Каким же необычным образом всё складывалось. Гарретт провела большую часть жизни, убегая от вины за смерть матери, никогда не замедляясь настолько, чтобы заметить или придать значение тому, что она может упустить. И уж никак Гарретт не рассчитывала на любовь. Она расцвела таинственным образом, укоренившись, словно дикие фиалки, растущие в трещинах городской мостовой.
Хэвлок, вероятно, предупредил бы, что она знает Итана слишком мало, и не может быть уверена в нём или в подлинности своих собственных чувств.

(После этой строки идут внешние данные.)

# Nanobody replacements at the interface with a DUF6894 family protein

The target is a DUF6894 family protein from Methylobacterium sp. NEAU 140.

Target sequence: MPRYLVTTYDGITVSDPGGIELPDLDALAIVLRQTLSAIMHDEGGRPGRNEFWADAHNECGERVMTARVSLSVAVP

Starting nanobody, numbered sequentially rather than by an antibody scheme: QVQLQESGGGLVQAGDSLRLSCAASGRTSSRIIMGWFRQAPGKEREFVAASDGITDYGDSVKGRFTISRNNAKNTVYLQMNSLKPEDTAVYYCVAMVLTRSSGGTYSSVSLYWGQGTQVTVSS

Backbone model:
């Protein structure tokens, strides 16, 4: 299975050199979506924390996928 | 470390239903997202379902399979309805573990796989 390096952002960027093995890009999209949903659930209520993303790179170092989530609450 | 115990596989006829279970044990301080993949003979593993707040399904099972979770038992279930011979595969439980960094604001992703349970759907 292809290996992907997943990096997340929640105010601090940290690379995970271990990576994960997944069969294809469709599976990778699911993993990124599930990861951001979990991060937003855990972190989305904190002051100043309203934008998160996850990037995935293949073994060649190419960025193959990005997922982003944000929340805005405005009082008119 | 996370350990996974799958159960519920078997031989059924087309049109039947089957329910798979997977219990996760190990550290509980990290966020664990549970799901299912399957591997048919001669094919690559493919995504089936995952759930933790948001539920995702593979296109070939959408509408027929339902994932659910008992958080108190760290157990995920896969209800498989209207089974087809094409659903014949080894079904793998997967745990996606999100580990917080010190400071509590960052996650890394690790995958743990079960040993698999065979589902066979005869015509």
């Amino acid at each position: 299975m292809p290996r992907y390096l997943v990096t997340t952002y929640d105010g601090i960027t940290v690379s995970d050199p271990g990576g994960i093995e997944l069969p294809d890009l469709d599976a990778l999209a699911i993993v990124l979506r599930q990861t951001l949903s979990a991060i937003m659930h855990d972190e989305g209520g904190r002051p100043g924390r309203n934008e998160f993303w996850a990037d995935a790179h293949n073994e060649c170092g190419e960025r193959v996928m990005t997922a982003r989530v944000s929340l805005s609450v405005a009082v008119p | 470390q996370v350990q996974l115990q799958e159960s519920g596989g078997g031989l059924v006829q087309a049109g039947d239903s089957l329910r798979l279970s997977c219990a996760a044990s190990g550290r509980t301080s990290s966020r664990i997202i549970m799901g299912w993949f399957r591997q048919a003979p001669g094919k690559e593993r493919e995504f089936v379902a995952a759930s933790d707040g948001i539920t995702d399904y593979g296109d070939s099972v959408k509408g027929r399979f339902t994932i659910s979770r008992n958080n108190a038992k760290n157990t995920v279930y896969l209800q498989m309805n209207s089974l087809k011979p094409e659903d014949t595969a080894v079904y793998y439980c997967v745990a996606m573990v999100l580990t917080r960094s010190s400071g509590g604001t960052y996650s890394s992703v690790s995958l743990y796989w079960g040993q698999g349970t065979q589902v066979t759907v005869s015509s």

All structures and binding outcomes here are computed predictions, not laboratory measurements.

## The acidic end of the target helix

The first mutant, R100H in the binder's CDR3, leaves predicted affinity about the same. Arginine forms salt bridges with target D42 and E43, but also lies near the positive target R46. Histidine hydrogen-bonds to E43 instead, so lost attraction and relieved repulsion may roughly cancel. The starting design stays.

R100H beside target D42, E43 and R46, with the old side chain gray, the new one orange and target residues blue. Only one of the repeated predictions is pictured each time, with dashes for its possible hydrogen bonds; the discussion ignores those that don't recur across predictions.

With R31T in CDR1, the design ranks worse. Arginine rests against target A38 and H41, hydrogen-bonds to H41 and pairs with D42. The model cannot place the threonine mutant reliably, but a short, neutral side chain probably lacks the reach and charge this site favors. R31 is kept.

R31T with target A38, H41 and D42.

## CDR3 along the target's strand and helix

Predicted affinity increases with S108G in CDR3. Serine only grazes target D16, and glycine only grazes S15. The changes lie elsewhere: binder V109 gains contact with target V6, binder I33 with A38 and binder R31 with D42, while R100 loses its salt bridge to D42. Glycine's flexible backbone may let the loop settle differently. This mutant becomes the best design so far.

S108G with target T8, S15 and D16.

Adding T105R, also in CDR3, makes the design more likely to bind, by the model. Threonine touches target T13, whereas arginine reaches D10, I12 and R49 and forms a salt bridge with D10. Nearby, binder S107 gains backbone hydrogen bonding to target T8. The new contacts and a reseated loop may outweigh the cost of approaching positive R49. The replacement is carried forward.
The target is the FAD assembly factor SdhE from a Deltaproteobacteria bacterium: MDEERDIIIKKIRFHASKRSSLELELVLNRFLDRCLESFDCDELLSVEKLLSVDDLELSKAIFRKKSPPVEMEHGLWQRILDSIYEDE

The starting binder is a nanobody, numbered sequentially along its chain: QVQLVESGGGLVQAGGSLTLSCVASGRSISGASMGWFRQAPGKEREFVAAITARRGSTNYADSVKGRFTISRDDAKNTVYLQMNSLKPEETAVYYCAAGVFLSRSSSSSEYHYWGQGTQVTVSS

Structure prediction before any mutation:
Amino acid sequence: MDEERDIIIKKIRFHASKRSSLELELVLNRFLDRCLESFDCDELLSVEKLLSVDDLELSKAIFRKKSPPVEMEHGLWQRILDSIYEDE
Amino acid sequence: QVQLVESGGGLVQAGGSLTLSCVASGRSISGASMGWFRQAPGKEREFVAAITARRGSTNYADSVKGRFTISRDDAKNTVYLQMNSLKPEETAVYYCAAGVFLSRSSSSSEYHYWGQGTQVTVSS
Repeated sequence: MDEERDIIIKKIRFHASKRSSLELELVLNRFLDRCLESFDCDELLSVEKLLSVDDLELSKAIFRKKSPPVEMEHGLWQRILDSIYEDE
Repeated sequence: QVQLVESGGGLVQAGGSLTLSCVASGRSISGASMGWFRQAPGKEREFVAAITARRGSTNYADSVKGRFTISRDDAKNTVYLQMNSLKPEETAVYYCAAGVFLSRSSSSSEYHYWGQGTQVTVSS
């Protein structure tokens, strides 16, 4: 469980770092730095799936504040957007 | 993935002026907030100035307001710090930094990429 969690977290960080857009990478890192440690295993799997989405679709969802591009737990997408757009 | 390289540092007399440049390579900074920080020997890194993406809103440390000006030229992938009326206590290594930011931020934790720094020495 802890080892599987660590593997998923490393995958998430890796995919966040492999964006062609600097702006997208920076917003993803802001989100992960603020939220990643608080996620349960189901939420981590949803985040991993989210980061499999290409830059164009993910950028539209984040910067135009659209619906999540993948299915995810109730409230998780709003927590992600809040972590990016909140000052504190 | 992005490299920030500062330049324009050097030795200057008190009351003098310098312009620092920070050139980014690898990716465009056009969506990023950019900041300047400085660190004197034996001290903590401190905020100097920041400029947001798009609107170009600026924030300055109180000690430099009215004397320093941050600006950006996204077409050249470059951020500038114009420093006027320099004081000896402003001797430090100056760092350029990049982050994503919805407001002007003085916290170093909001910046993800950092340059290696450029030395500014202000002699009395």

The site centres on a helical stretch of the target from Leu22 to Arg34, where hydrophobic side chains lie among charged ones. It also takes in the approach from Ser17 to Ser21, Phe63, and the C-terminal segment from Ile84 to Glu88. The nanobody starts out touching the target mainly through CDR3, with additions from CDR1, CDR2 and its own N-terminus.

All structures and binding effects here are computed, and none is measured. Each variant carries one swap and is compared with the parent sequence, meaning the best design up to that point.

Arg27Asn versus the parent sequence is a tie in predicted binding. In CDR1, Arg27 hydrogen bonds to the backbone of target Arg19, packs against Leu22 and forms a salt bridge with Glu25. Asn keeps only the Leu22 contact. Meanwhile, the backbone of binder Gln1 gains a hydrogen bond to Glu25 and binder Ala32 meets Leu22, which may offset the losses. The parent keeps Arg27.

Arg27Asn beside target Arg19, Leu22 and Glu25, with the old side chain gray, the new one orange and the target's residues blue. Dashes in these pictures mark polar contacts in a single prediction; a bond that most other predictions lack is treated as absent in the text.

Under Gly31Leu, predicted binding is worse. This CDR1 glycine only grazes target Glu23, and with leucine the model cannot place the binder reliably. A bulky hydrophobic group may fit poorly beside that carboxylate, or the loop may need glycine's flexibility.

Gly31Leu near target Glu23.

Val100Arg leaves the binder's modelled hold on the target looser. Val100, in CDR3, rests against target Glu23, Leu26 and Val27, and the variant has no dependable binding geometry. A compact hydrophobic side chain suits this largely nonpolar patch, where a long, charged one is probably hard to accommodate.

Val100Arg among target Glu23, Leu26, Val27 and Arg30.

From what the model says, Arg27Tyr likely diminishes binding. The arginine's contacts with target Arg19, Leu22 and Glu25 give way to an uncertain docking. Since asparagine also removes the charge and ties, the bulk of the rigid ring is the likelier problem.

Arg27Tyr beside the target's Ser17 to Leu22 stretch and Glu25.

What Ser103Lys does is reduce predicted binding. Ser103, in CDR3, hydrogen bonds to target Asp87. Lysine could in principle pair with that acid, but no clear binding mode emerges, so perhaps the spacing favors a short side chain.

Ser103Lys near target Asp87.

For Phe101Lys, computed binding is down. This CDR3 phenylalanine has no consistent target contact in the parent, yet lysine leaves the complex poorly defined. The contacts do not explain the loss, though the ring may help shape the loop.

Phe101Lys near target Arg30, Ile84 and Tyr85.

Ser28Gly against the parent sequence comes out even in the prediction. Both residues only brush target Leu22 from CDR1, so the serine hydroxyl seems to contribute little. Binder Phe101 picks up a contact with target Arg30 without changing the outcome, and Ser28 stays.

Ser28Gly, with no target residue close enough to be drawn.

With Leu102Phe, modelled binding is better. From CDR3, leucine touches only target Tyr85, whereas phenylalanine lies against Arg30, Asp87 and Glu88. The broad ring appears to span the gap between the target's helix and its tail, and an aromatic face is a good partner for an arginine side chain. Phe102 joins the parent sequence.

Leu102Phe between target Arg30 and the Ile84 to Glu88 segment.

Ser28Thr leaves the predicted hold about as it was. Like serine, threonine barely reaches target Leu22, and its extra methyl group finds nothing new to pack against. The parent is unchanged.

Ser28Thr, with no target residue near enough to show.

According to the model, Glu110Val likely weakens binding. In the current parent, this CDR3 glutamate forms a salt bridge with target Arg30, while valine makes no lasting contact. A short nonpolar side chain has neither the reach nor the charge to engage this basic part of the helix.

Большинство людей сказали бы, что всё случилось чересчур быстро. Но кое в чём Гарретт не сомневалась. Она знала, что Итан принимает её недостатки так же беспрекословно, как и она его: причём, если со своими собственными они примириться не могли, то с лёгкостью закрывали глаза на изъяны друг друга. И ещё Гарретт знала, что он любит её без всяких условий. Они оказались каждый на своём жизненном перепутье, и сейчас у них появился шанс вместе отправиться новой дорогой, если хватит смелости им воспользоваться.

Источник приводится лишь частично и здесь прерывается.